Tanpa disangka-sangka, Vanko mengatakan apa yang seharusnya tidak dia katakan pada Zulla. Di malam itu, tanpa disangka terjadilah perdebatan antara Zulla, Vanko dan Becca. Tapi Becca lebih banyak diam saja.
Apa yang dikatakan Vanko, tidak bisa diterima oleh Zulla. Gadis itu memilih pergi dari area sekolah dan pulang. Dia marah pada Becca dan Vanko. Tangisnya keluar di dalam taksi. Zulla hanya ingin secepatnya sampai rumah dan berusaha melupakan semuanya.
"Mereka tega banget sih sama gue." gumam Zulla lirih sambil sesekali menghapus air matanya yang membasahi pipi.
Tak lama, Zulla merasakan ponselnya berdering. Bisa Zulla lihat kalau orang yang meneleponnya itu adalah Lingga. Zulla tidak ada niat sama sekali buat menerima panggilan itu. Dia masih dalam kuasa emosi yang meluap-luap.

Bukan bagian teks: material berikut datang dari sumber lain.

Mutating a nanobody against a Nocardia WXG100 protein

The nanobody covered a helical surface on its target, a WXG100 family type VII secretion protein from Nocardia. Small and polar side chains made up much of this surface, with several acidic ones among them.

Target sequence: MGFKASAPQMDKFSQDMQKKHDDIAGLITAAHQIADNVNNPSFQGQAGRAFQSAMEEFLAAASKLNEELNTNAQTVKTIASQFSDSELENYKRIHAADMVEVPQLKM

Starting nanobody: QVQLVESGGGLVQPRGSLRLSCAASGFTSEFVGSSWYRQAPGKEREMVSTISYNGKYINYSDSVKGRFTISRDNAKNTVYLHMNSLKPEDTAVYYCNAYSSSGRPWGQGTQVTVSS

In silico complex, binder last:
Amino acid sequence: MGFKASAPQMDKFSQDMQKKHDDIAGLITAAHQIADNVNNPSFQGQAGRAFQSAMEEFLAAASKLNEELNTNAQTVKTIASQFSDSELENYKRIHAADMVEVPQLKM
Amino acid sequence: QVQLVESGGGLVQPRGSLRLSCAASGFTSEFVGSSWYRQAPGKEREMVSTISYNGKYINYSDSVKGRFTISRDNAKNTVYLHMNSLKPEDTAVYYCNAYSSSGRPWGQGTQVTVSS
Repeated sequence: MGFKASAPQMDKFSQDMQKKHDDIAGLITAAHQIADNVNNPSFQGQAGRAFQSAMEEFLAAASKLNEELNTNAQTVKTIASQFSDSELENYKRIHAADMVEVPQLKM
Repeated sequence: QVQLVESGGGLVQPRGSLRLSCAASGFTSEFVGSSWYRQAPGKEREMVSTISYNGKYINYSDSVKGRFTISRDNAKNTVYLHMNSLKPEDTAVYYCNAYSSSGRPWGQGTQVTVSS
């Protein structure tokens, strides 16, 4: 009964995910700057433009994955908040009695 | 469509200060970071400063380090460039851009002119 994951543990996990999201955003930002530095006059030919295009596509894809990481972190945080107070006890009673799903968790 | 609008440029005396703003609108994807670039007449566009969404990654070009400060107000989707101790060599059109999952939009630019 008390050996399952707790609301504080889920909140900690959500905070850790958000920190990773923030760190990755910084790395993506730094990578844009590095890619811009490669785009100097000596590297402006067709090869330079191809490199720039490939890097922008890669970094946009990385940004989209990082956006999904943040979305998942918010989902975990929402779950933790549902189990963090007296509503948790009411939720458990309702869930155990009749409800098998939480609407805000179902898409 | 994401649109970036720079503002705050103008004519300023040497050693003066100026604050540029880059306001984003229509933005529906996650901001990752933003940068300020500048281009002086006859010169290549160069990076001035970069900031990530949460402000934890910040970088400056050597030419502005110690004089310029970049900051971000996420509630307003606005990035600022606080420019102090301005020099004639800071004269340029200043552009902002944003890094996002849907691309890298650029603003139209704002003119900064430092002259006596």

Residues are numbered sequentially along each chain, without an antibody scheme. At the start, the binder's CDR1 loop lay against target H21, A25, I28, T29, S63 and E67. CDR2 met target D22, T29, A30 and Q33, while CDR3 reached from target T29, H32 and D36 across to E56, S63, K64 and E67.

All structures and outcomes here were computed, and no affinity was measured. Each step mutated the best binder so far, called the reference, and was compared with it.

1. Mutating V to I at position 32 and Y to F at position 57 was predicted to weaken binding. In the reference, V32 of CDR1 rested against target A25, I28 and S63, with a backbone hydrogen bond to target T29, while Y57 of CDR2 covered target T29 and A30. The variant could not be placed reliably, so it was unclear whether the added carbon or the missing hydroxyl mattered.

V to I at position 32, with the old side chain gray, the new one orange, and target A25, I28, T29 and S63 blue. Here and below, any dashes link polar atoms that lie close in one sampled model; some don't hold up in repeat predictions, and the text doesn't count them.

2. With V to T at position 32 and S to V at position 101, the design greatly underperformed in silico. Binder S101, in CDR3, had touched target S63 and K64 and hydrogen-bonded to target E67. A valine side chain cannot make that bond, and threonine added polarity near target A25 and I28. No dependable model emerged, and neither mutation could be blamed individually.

Pokoknya, Zulla hanya ingin segera sampai di kamarnya. Menangis sampai dia lega dan berusaha melupakan apa yang dia dengar tadi. Atau malah, Zulla akan berusaha tidur langsung agar besok saat bangun suasana hatinya sudah membaik. Walau sebenarnya Zulla juga tidak yakin akan semudah itu mengabaikan.
***
Mata Zulla bengkak karena menangis semalaman. Dia tidak bisa tidur karena memikirkan Becca. Perasaan Zulla sekarang antara merasa bersalah, kasihan dan marah pada Becca menjadi satu. Gadis itu berusaha memijat wajahnya saat sedang cuci muka agar tidak terlalu bengkak. Karena jujur saja, Zulla sedikit malu keluar kamar kalau semisal orang rumah melihatnya. Tapi untunglah, tadi Zulla mendengar dari asisten rumah tangga bahwa Marsel membawa Alexa serta dua adiknya ke rumah nenek Zulla. Sebenarnya, Alexa juga sudah mengajak Zulla tadi pagi. Tapi gadis itu beralasan lelah karena acara semalam. Jadilah, Alexa juga tidak bisa memaksa. Sementara Yudha, adiknya itu sedang latihan renang dari seminggu lalu.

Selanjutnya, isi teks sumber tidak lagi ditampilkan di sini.